RECORDS SUPPLIED

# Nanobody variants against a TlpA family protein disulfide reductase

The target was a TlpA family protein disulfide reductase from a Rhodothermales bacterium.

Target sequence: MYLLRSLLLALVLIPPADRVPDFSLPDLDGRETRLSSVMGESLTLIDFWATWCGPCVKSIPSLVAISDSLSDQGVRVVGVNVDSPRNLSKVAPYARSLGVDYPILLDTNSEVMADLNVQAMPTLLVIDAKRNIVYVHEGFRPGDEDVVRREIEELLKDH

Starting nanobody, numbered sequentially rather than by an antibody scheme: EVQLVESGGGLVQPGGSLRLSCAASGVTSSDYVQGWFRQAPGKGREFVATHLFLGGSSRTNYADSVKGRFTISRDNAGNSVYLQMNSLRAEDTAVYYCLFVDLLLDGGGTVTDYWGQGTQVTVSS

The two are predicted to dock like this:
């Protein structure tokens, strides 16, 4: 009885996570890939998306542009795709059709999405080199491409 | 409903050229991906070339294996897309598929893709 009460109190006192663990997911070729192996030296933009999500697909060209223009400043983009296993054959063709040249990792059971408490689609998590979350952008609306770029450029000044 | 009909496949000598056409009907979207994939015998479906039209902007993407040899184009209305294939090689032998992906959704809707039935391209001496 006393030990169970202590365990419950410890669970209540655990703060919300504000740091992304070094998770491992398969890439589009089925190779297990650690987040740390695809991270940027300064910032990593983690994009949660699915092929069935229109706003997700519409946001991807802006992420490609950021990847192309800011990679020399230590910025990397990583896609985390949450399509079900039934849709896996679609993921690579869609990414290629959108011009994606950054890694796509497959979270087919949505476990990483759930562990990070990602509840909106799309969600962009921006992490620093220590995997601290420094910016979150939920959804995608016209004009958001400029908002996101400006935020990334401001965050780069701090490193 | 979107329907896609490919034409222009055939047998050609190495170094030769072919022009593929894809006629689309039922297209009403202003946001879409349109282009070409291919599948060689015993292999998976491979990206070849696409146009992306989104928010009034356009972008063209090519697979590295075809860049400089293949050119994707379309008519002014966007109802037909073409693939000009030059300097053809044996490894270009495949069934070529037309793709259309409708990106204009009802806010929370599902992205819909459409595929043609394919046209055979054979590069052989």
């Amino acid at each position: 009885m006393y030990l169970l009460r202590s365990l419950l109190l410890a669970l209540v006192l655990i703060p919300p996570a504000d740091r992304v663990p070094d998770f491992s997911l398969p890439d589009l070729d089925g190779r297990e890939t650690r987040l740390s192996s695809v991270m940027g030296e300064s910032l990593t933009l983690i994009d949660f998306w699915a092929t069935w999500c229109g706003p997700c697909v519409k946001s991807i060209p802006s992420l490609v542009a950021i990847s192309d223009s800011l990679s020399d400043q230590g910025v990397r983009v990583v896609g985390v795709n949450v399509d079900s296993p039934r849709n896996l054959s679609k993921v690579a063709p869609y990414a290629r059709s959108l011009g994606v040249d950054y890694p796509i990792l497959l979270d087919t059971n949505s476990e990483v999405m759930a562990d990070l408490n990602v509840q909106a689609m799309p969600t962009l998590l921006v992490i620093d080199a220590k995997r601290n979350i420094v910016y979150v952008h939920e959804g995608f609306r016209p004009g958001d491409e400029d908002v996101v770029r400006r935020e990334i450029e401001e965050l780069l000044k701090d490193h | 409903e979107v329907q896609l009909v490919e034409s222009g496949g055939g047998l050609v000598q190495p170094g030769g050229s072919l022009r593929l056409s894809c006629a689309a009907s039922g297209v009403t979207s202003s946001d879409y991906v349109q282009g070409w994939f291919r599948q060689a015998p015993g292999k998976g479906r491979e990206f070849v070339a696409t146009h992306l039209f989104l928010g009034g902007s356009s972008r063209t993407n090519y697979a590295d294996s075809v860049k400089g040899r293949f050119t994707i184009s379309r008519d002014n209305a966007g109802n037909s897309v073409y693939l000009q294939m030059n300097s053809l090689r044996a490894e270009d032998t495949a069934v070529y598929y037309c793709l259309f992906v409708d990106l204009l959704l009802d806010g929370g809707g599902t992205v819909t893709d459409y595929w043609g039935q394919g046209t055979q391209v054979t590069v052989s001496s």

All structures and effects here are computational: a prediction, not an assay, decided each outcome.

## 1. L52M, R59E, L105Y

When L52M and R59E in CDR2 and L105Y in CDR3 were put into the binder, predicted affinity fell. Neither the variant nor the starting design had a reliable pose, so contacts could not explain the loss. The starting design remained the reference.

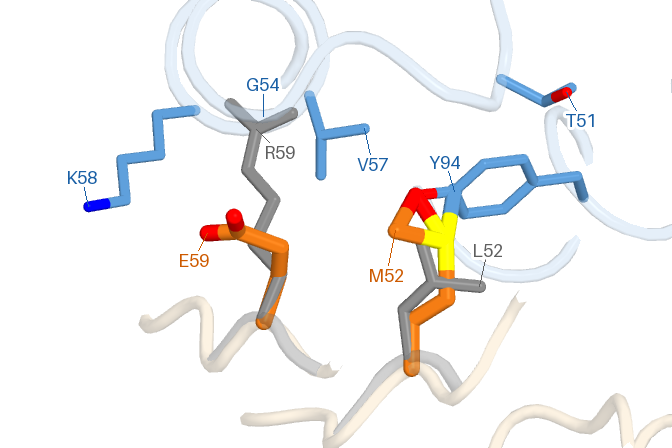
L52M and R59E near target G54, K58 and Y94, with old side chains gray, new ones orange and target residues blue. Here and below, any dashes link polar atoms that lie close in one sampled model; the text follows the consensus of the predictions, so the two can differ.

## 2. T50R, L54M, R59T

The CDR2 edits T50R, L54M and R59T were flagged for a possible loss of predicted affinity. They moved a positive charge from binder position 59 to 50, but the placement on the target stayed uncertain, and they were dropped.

DESCRIPTION OF THE TASK
The entries above are to be retyped exactly, with each picture left out.

FINISHED TASK
# Nanobody variants against a TlpA family protein disulfide reductase

The target was a TlpA family protein disulfide reductase from a Rhodothermales bacterium.

Target sequence: MYLLRSLLLALVLIPPADRVPDFSLPDLDGRETRLSSVMGESLTLIDFWATWCGPCVKSIPSLVAISDSLSDQGVRVVGVNVDSPRNLSKVAPYARSLGVDYPILLDTNSEVMADLNVQAMPTLLVIDAKRNIVYVHEGFRPGDEDVVRREIEELLKDH

Starting nanobody, numbered sequentially rather than by an antibody scheme: EVQLVESGGGLVQPGGSLRLSCAASGVTSSDYVQGWFRQAPGKGREFVATHLFLGGSSRTNYADSVKGRFTISRDNAGNSVYLQMNSLRAEDTAVYYCLFVDLLLDGGGTVTDYWGQGTQVTVSS

The two are predicted to dock like this:
């Protein structure tokens, strides 16, 4: 009885996570890939998306542009795709059709999405080199491409 | 409903050229991906070339294996897309598929893709 009460109190006192663990997911070729192996030296933009999500697909060209223009400043983009296993054959063709040249990792059971408490689609998590979350952008609306770029450029000044 | 009909496949000598056409009907979207994939015998479906039209902007993407040899184009209305294939090689032998992906959704809707039935391209001496 006393030990169970202590365990419950410890669970209540655990703060919300504000740091992304070094998770491992398969890439589009089925190779297990650690987040740390695809991270940027300064910032990593983690994009949660699915092929069935229109706003997700519409946001991807802006992420490609950021990847192309800011990679020399230590910025990397990583896609985390949450399509079900039934849709896996679609993921690579869609990414290629959108011009994606950054890694796509497959979270087919949505476990990483759930562990990070990602509840909106799309969600962009921006992490620093220590995997601290420094910016979150939920959804995608016209004009958001400029908002996101400006935020990334401001965050780069701090490193 | 979107329907896609490919034409222009055939047998050609190495170094030769072919022009593929894809006629689309039922297209009403202003946001879409349109282009070409291919599948060689015993292999998976491979990206070849696409146009992306989104928010009034356009972008063209090519697979590295075809860049400089293949050119994707379309008519002014966007109802037909073409693939000009030059300097053809044996490894270009495949069934070529037309793709259309409708990106204009009802806010929370599902992205819909459409595929043609394919046209055979054979590069052989």
């Amino acid at each position: 009885m006393y030990l169970l009460r202590s365990l419950l109190l410890a669970l209540v006192l655990i703060p919300p996570a504000d740091r992304v663990p070094d998770f491992s997911l398969p890439d589009l070729d089925g190779r297990e890939t650690r987040l740390s192996s695809v991270m940027g030296e300064s910032l990593t933009l983690i994009d949660f998306w699915a092929t069935w999500c229109g706003p997700c697909v519409k946001s991807i060209p802006s992420l490609v542009a950021i990847s192309d223009s800011l990679s020399d400043q230590g910025v990397r983009v990583v896609g985390v795709n949450v399509d079900s296993p039934r849709n896996l054959s679609k993921v690579a063709p869609y990414a290629r059709s959108l011009g994606v040249d950054y890694p796509i990792l497959l979270d087919t059971n949505s476990e990483v999405m759930a562990d990070l408490n990602v509840q909106a689609m799309p969600t962009l998590l921006v992490i620093d080199a220590k995997r601290n979350i420094v910016y979150v952008h939920e959804g995608f609306r016209p004009g958001d491409e400029d908002v996101v770029r400006r935020e990334i450029e401001e965050l780069l000044k701090d490193h | 409903e979107v329907q896609l009909v490919e034409s222009g496949g055939g047998l050609v000598q190495p170094g030769g050229s072919l022009r593929l056409s894809c006629a689309a009907s039922g297209v009403t979207s202003s946001d879409y991906v349109q282009g070409w994939f291919r599948q060689a015998p015993g292999k998976g479906r491979e990206f070849v070339a696409t146009h992306l039209f989104l928010g009034g902007s356009s972008r063209t993407n090519y697979a590295d294996s075809v860049k400089g040899r293949f050119t994707i184009s379309r008519d002014n209305a966007g109802n037909s897309v073409y693939l000009q294939m030059n300097s053809l090689r044996a490894e270009d032998t495949a069934v070529y598929y037309c793709l259309f992906v409708d990106l204009l959704l009802d806010g929370g809707g599902t992205v819909t893709d459409y595929w043609g039935q394919g046209t055979q391209v054979t590069v052989s001496s």

All structures and effects here are computational: a prediction, not an assay, decided each outcome.

## 1. L52M, R59E, L105Y

When L52M and R59E in CDR2 and L105Y in CDR3 were put into the binder, predicted affinity fell. Neither the variant nor the starting design had a reliable pose, so contacts could not explain the loss. The starting design remained the reference.

L52M and R59E near target G54, K58 and Y94, with old side chains gray, new ones orange and target residues blue. Here and below, any dashes link polar atoms that lie close in one sampled model; the text follows the consensus of the predictions, so the two can differ.

## 2. T50R, L54M, R59T

The CDR2 edits T50R, L54M and R59T were flagged for a possible loss of predicted affinity. They moved a positive charge from binder position 59 to 50, but the placement on the target stayed uncertain, and they were dropped.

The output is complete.